Security researcher Tommy Mysk has demonstrated that iPhone push notifications are being used by popular apps to covertly send data about the user, according to MacRumors.
In a new video, he explains how certain iOS apps exploit a feature introduced in iOS 10 designed to allow apps to customize push notifications. This feature, initially intended to enable apps to enrich notifications with additional content or decrypt encrypted messages, has seemingly been repurposed by some developers for more secretive activities.
According to Mysk’s findings, various popular applications, including TikTok, Facebook, Twitter, LinkedIn, and Bing, are using the short background execution time granted for notification customization to send analytics information.

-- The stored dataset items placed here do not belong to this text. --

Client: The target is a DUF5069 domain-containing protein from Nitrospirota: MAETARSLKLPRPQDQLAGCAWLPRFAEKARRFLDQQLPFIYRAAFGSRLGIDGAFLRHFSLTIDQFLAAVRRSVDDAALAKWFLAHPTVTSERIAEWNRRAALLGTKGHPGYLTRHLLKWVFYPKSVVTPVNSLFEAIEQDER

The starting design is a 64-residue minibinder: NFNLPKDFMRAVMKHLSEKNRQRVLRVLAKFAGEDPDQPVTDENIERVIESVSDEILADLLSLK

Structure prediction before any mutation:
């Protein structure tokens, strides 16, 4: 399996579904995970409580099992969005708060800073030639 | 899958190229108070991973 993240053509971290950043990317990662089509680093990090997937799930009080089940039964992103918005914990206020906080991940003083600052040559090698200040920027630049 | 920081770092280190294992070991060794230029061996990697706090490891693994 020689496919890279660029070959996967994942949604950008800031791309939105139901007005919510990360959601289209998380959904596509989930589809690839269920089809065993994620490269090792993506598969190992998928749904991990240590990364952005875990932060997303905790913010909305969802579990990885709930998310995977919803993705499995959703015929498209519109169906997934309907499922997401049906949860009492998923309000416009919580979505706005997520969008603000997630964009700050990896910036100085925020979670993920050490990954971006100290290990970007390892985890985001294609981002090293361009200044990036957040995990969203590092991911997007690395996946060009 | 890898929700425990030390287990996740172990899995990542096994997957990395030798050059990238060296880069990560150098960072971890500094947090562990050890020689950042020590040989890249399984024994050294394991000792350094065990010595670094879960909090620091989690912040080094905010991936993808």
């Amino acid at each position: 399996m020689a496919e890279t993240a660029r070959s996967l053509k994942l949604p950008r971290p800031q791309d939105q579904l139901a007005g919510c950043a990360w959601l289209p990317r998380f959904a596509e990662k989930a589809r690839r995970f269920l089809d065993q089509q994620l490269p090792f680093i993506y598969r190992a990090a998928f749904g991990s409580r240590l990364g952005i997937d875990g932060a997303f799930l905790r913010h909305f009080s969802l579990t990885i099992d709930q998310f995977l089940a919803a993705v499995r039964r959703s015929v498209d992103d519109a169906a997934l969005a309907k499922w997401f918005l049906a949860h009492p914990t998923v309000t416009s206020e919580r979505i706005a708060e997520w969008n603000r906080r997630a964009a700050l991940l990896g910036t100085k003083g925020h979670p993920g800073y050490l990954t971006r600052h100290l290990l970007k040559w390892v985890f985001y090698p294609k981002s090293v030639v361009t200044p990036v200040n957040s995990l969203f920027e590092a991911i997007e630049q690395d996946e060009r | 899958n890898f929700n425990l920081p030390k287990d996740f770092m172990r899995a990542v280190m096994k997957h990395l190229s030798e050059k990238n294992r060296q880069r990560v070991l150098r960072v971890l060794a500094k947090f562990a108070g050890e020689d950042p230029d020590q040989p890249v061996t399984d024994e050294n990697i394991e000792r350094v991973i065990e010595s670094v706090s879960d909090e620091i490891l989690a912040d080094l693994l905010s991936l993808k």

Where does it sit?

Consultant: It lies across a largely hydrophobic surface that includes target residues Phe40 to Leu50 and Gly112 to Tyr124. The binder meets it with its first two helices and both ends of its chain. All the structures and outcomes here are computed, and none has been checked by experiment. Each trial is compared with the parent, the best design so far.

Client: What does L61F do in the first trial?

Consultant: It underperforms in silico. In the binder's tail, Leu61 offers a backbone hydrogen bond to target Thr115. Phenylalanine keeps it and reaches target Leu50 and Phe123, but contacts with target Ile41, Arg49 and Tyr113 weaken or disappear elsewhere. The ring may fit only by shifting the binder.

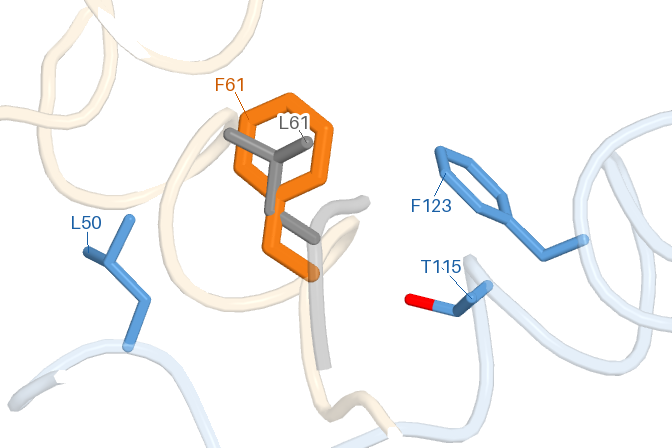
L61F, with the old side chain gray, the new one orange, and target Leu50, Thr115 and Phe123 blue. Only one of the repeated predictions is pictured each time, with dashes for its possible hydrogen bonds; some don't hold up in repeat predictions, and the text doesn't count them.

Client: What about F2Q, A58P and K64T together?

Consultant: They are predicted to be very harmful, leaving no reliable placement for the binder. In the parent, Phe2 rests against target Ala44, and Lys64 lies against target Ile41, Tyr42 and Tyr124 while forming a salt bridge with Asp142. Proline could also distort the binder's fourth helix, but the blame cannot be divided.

Here’s some more info from Mysk: This video sheds light on a growing practice among data-hungry apps where they use the background execution time allocated by iOS for the purpose of customizing notifications to send app analytics. Many apps do this. We just picked a few for this demo.
Apps on iOS don’t run in the background. iOS doesn’t allow apps to run in the background for a variety of reasons, mostly related to privacy and performance. Although iOS allows apps to run a few background tasks, access to background execution time is very restricted. But starting in iOS 10, iOS added a new feature to allow apps to customize push notifications even if they are not running. iOS wakes the app in the background when it receives a notification and allows the app a limited time to customize the notification before it is presented to the user. This includes decrypting an encrypted payload and downloading additional content to enrich the notification. Once the app hands in the customized notification to the system or the background time allocated runs out, the app is terminated.

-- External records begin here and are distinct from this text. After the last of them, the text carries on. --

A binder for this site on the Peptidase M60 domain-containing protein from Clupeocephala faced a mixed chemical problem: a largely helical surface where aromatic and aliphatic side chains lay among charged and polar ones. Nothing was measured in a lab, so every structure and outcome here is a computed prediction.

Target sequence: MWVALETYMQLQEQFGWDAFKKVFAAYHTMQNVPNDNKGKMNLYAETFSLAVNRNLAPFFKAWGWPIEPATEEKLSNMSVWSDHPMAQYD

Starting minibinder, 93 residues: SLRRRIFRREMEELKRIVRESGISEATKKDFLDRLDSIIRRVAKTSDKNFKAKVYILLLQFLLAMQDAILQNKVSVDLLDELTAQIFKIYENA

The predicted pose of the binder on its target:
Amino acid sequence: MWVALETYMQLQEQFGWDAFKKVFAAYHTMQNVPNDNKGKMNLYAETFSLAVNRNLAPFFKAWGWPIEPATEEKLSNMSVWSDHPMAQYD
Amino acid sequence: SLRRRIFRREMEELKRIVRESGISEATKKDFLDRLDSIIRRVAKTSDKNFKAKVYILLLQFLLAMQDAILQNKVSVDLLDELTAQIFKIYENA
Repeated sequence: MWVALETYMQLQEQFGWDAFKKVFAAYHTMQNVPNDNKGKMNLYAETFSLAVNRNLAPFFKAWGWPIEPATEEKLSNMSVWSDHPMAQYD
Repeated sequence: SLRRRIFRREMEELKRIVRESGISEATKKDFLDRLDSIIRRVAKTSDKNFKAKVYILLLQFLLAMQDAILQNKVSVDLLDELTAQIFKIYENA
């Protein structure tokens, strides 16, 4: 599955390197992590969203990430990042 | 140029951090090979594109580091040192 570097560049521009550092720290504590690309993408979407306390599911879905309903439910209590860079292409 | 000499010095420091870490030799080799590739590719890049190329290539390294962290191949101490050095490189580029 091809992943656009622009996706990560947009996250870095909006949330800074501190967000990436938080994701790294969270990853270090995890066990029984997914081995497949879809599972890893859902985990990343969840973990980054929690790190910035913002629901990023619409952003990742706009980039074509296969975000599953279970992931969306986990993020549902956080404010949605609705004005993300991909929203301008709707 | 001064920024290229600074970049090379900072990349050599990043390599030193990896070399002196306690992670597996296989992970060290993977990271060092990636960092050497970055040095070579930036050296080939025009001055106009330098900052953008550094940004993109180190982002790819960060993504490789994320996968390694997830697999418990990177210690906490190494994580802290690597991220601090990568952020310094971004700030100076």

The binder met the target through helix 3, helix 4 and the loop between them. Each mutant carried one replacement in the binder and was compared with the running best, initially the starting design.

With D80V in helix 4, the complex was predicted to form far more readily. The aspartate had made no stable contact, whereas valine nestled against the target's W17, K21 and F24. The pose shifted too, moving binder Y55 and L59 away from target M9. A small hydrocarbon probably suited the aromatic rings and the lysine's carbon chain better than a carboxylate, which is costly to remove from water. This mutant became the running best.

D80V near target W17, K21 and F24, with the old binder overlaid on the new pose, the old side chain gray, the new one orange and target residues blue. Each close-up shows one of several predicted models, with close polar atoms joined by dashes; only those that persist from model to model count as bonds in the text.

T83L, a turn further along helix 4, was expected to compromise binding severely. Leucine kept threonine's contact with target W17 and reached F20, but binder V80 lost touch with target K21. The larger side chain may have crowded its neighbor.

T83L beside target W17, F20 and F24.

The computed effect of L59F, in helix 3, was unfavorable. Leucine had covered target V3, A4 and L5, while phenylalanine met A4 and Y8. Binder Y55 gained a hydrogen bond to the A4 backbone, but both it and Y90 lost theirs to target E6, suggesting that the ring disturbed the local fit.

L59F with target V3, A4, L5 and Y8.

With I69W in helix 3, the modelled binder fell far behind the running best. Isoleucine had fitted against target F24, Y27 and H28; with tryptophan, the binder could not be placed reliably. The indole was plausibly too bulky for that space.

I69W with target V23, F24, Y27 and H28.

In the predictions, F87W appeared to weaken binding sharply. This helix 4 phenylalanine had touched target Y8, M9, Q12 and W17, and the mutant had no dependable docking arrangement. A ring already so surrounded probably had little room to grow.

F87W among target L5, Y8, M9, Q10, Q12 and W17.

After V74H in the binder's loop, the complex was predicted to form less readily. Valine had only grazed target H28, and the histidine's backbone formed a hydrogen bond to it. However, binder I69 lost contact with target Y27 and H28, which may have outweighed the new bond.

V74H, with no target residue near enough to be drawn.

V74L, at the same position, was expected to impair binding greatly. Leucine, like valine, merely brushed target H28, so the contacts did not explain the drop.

This feature is now being widely used by data-hungry apps to send analytics during this background time. The analytics include unique signals about the user’s device that allow for fingerprinting and tracking users across different apps developed by different developers. Apple does not allow fingerprinting. To counter fingerprinting, Apple is going to require developers to declare why their apps need access to required reason APIs, or APIs that provide signals commonly used for fingerprinting.